不过二十岁上下的年纪,还带着学生时期的稚嫩。他望着顾衡也是没反应过来,看看江棠又看看他,谨慎地问道:“请问……”
刚吐出两字,就被顾衡面无表情地打断:“你是乐队的人?”
一股被秋后算账的感觉使男人不自觉后缩了一些,艰难道:“对不起,都是因为我们江小姐才……”
顾衡心情十分不美好,并没有耐心与他周旋,再一次打断他:“你有什么事吗?”
“……”男人摆摆手,“没有没有,我刚交完费,上来看看江小姐还有什么需要。”
顾衡垂眼睨了再次低头的江棠一眼,见他态度比较好,语气缓和了一些:“没事,谢谢。你可以走了,接下来交给我。”
“好的!再见。”仿佛得到特赦,男人脚底抹油似的跑得飞快。
江棠不由露出了羡慕的神色。
只不过只持续了三秒,还没来得及收回表情,余光就撞见顾衡回过头来不善的目光。
江棠:“……”
沉默在漫延。
顾衡还是站着俯视她,垂在腿旁的手指忽然动了动,抬了起来,看样子是朝着她的脑袋的伸过来。
江棠警铃大作,从出生就开始累积的反应能力在这一刻发挥到了极致。她猛地向后一仰,顺利地躲避掉了差点碰到她头的手,却在下一秒,后脑勺撞上了座位的靠背。
“砰”地一声,脑袋与铁的碰撞,极重极响的音量在这安静的病房内犹如投放了一颗原子弹。
一瞬间,除去周围投递过来探究的视线,江棠所有的感官只剩下头晕眼花。
眼前一片黑,她双眼无法控制地半眯着,痛感从后头涌进前头,刺激得她不禁发出了‘嘶’地叫声。隐隐约约有个人影俯身靠近,一双温暖有力的大手扶住了她的头。顾衡着急地叫着她:“江棠,江棠?”
知觉在慢慢回位,耳边他的叫喊像被按了循环播放。
江棠有气无力地眨了眨眼睛:“别叫了,我没事。

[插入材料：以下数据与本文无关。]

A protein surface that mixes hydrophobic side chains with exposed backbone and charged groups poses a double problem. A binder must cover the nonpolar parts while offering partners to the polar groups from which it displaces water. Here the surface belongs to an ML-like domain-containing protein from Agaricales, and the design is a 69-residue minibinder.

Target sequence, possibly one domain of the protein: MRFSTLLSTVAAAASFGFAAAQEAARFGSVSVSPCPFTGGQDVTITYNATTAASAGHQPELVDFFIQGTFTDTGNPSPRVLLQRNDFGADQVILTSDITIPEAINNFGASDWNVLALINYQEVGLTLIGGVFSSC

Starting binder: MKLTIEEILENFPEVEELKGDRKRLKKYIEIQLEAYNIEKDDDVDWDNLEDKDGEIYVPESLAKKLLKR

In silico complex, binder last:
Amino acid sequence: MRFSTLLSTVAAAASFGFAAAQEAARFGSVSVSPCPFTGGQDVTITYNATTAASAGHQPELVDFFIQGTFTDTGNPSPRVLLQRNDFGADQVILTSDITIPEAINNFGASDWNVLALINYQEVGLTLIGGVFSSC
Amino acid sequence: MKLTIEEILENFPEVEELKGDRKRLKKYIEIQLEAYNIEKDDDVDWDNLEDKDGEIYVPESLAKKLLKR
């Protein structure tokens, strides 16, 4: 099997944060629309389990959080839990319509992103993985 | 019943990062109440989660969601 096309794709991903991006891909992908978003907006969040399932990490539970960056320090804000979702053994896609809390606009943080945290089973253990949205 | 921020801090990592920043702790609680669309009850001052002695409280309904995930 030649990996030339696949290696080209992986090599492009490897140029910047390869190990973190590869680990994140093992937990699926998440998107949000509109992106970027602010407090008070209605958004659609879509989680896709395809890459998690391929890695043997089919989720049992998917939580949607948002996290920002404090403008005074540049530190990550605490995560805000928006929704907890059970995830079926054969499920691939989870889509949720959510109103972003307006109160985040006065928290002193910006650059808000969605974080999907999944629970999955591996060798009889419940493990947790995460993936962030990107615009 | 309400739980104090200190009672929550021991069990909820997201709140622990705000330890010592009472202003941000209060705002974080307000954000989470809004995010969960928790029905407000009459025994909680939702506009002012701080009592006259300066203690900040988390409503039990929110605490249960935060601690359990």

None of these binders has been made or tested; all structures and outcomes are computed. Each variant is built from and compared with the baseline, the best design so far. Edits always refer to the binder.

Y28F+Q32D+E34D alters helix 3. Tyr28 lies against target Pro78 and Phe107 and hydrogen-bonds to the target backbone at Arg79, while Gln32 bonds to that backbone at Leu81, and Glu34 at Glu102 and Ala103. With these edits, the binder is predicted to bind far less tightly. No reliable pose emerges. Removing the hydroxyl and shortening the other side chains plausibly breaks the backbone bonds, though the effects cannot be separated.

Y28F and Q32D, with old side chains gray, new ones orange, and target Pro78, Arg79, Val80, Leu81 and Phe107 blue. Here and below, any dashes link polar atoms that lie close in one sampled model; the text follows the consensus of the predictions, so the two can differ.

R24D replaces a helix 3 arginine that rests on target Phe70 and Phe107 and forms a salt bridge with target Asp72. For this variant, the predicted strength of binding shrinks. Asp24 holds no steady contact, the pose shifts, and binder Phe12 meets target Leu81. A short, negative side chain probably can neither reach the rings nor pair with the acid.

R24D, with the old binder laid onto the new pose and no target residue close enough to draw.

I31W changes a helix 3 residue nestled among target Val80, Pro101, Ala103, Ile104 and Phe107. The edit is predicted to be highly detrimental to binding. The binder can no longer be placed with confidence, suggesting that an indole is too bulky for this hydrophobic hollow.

”
顾衡沉重的鼻息喷洒在脸上:“你哪里不舒服?你等等我叫医生过来。”
江棠努力睁开眼睛,看着露出些手足无措的顾衡,心突然一软,她摸上抱着她脑袋的手:“没事,我只是后脑勺有点疼……你帮我揉揉。”
顾衡唇线抿直,仔细观察了她一会儿,慎重又轻柔地抚上她的后脑勺。